ORGANIZATION of the Petroleum Exporting Countries (Opec) warned that President Donald Trump’s trade policies risk stoking volatility in global markets.
The new tariffs have “added more uncertainty into markets, which has the potential to create supply-demand imbalances that are not reflective of market fundamentals, and therefore generate more volatility”, the oil producers’ group said in a monthly report on Wednesday (Feb 12).
Trump has ramped up tariffs on goods from China and on all imports of steel and aluminium, while also threatening additional duties on Canada and Mexico, roiling crude prices.
The president has also urged the Opec to “cut the price of oil”, renewing a refrain from his first term in office. Crude futures are trading near US$76 a barrel in London, having retreated about 17 per cent from last year’s peak.

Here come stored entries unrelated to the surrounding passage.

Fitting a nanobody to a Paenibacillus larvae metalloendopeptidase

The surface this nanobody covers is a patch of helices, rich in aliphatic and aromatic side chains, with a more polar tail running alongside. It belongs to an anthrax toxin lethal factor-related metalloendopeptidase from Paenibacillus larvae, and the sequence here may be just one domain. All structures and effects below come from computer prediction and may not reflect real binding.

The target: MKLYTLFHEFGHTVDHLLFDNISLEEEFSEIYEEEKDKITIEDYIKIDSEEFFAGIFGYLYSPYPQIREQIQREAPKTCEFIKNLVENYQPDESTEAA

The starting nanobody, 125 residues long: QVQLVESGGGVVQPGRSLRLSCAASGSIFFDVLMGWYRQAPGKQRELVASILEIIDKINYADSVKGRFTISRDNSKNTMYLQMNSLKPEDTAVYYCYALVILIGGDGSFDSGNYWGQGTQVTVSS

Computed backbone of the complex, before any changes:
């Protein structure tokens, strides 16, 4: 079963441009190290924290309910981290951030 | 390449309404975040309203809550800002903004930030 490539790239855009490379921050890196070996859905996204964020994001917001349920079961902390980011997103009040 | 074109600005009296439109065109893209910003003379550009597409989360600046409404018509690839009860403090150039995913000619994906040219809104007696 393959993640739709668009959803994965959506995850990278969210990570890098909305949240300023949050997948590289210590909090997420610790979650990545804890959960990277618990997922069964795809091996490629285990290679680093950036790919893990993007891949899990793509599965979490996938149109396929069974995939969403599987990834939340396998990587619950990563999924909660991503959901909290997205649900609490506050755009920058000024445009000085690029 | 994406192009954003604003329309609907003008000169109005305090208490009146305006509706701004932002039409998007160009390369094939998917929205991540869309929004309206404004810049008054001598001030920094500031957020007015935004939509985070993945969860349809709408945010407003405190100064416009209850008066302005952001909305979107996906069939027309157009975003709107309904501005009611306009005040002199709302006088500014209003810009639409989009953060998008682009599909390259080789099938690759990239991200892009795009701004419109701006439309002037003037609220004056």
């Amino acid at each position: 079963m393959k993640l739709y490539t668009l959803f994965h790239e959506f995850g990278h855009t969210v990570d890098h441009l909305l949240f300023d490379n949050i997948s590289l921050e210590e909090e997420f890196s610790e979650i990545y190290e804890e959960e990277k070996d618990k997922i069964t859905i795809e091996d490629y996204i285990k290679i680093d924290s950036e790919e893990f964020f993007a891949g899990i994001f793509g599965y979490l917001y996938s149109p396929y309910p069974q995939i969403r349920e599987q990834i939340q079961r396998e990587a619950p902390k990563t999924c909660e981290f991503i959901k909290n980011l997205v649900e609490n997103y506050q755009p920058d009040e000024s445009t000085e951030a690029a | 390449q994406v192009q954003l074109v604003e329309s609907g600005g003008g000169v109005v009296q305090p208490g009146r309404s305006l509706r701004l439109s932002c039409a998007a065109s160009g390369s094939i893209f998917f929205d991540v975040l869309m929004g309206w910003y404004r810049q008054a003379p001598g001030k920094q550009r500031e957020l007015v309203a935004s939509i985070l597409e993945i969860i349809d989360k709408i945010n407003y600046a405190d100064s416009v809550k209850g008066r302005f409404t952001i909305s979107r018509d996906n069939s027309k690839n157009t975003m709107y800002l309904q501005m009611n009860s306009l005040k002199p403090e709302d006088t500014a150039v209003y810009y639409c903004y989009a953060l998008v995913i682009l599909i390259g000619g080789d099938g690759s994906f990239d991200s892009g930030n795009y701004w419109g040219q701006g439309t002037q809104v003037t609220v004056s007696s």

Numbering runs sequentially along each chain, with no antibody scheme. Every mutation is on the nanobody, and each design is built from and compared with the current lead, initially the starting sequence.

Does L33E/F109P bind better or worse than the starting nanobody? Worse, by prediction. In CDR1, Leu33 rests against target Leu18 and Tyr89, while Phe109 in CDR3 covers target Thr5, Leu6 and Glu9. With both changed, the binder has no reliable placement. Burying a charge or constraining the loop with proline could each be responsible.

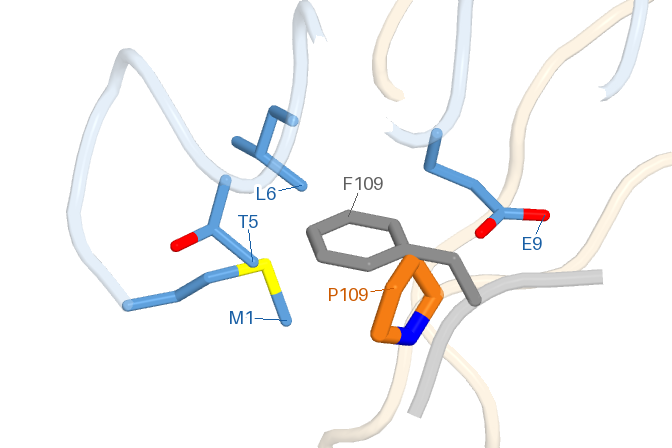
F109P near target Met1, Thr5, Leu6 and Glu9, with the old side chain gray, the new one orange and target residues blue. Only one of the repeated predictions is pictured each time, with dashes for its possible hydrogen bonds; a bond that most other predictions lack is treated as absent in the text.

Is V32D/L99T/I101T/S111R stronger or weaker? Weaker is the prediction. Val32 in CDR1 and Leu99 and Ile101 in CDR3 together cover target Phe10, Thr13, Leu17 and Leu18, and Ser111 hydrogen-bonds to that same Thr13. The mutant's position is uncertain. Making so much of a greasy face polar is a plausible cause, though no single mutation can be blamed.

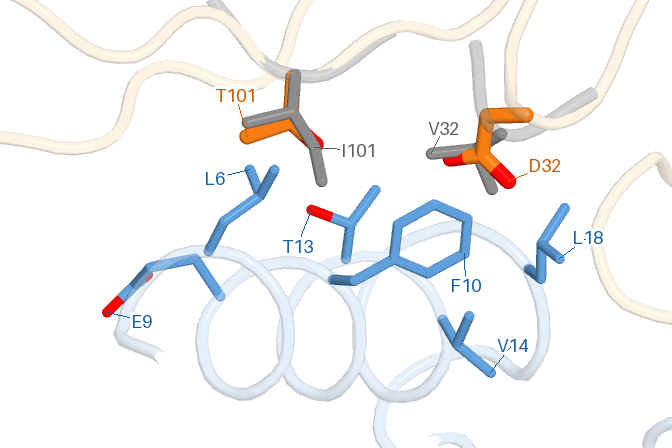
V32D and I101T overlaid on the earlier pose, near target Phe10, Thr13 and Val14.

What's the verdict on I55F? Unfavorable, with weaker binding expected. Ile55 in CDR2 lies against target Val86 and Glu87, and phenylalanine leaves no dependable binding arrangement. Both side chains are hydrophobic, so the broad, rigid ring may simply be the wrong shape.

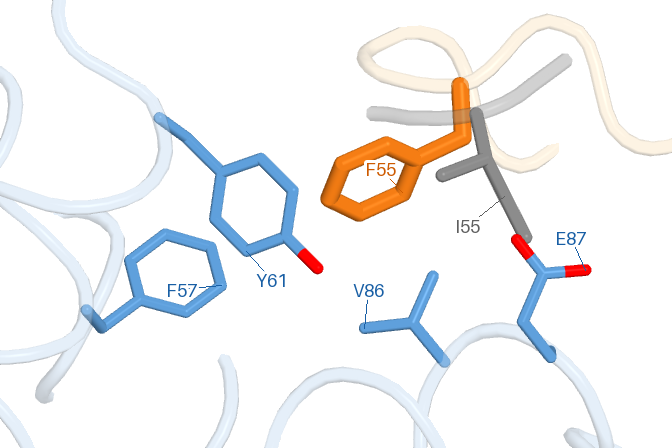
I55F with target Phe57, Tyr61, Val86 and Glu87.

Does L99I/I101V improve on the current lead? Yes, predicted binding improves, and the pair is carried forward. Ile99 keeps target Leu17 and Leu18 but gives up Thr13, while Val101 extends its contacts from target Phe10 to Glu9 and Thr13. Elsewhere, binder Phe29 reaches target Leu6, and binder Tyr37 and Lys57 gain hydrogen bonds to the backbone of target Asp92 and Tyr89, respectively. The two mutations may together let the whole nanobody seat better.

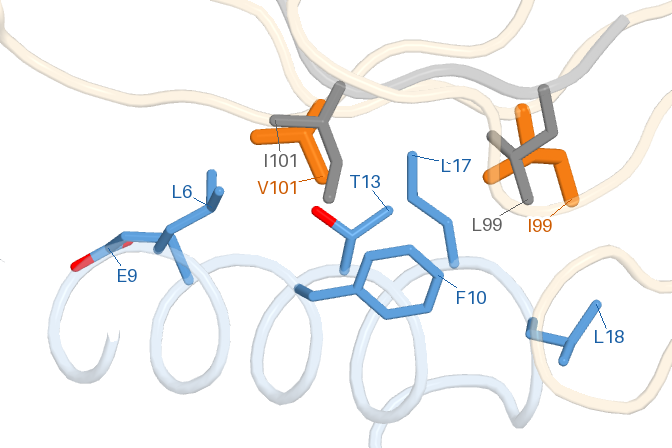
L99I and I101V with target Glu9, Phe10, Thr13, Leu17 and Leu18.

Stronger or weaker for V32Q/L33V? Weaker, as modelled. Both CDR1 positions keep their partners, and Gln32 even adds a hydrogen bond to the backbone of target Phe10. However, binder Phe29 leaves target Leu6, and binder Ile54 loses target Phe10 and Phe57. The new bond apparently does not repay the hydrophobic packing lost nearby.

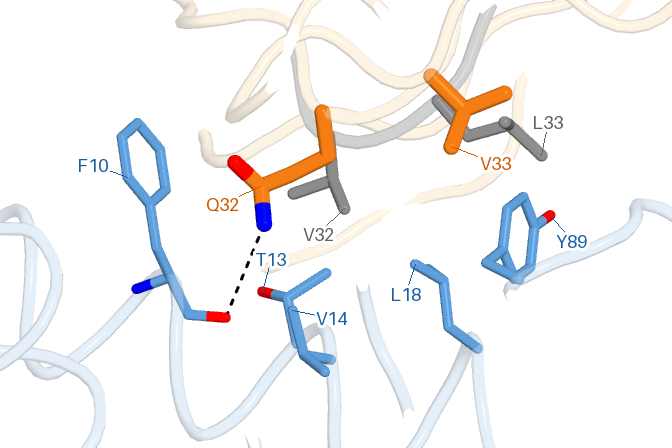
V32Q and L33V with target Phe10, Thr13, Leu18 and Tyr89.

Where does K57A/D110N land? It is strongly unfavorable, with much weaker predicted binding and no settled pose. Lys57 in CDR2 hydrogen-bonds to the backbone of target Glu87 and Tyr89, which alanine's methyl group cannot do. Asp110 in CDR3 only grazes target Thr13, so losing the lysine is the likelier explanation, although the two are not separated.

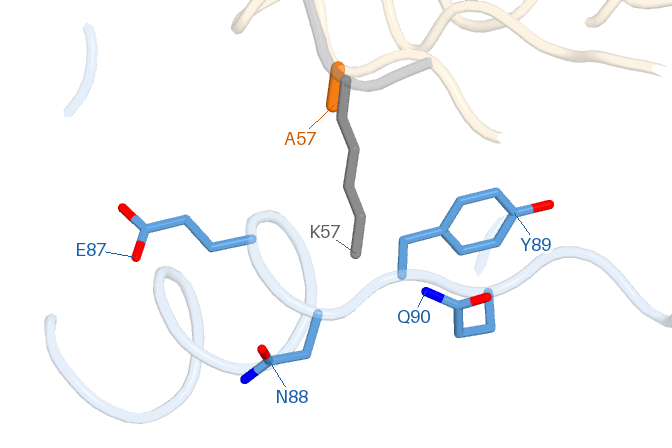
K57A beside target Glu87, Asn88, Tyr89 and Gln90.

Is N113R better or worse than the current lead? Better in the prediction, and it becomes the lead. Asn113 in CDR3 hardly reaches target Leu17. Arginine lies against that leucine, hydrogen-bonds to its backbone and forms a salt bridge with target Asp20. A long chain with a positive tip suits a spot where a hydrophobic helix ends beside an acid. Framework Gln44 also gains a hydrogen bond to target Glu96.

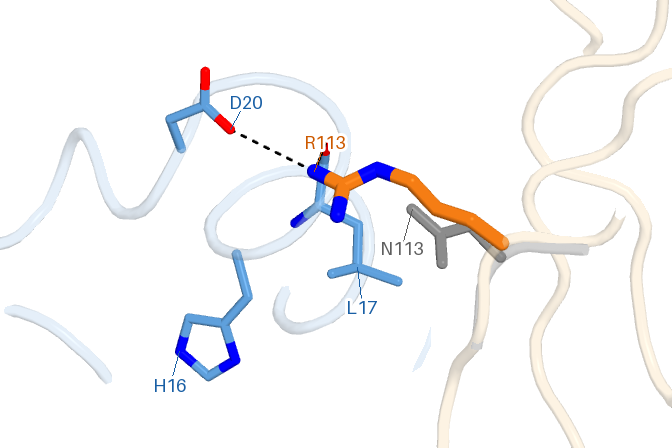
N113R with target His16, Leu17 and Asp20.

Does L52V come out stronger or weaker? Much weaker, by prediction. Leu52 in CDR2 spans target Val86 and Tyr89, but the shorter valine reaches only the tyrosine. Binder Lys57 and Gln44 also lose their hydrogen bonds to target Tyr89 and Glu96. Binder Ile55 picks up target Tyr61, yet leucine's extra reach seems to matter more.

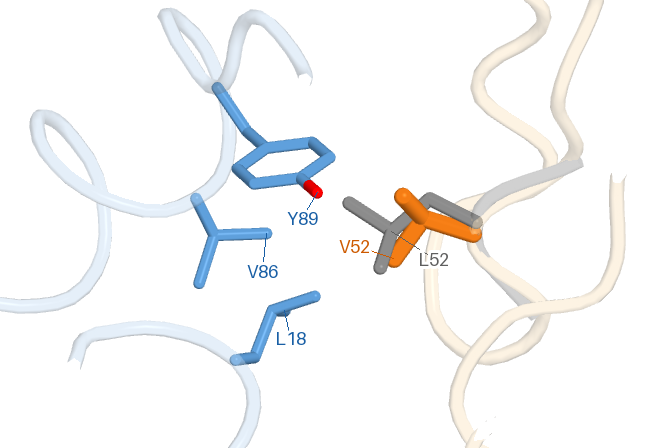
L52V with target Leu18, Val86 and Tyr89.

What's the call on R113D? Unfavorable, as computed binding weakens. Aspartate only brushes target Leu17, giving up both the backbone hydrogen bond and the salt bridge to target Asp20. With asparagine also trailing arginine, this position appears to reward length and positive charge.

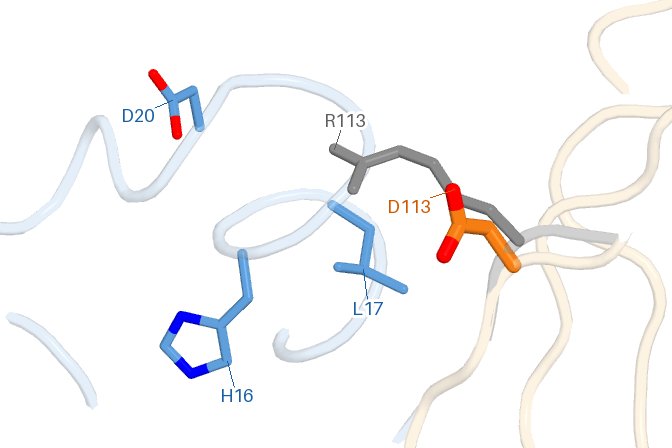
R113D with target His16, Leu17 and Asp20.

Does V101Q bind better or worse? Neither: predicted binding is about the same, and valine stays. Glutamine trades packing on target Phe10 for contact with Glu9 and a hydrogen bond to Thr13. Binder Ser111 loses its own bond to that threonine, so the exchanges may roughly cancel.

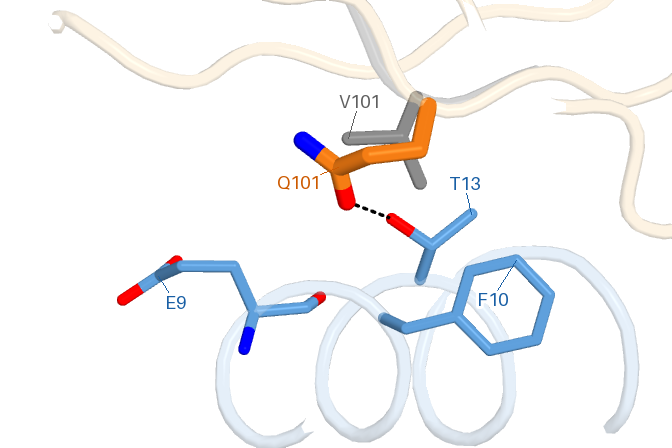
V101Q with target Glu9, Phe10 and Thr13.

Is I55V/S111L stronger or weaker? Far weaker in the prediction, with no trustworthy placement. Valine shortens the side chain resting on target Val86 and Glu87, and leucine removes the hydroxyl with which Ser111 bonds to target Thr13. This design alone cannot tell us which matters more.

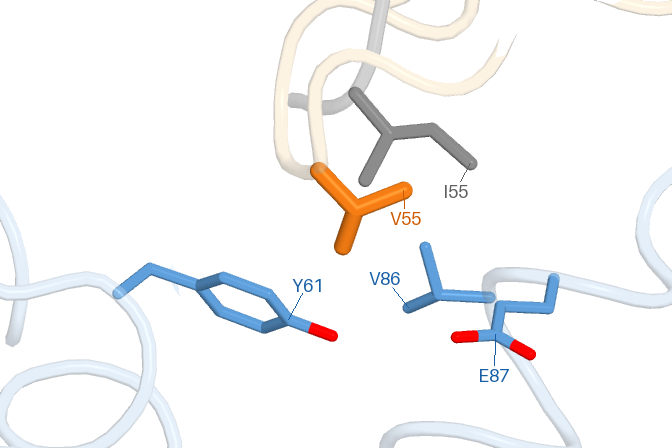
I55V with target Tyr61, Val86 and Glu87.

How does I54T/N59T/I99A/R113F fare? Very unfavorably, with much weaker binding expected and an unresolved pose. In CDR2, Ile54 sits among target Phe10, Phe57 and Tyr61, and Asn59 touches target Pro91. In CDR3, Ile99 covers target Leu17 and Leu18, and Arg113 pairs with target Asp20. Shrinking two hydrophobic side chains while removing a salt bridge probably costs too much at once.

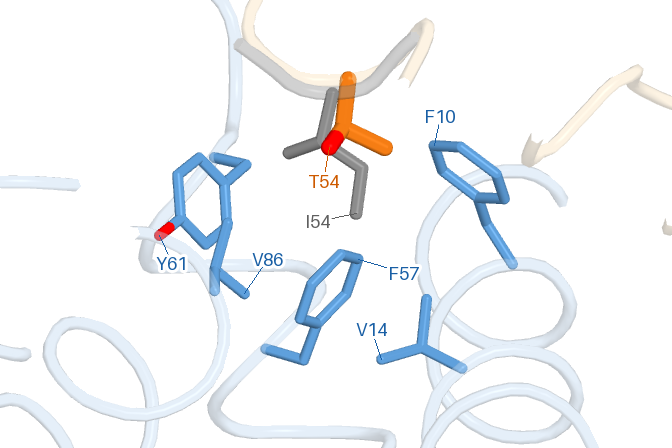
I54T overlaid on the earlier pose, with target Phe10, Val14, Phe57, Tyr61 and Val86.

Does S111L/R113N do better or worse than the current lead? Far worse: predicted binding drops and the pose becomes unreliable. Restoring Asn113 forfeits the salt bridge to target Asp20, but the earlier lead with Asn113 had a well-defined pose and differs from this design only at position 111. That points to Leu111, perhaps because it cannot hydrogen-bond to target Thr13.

Opec and its allies – jointly led by Saudi Arabia and Russia – will decide in the next few weeks whether to press on with plans for resuming halted production from April, a move they have delayed three times so far. The coalition has been withholding supplies since 2022 in a bid to shore up prices.
United Arab Emirates Energy Minister Suhail Al Mazrouei said on Wednesday he expects Trump to take a pragmatic approach towards Opec, noting the president’s co-operation with the group’s efforts to stabilise world oil markets during the 2020 pandemic.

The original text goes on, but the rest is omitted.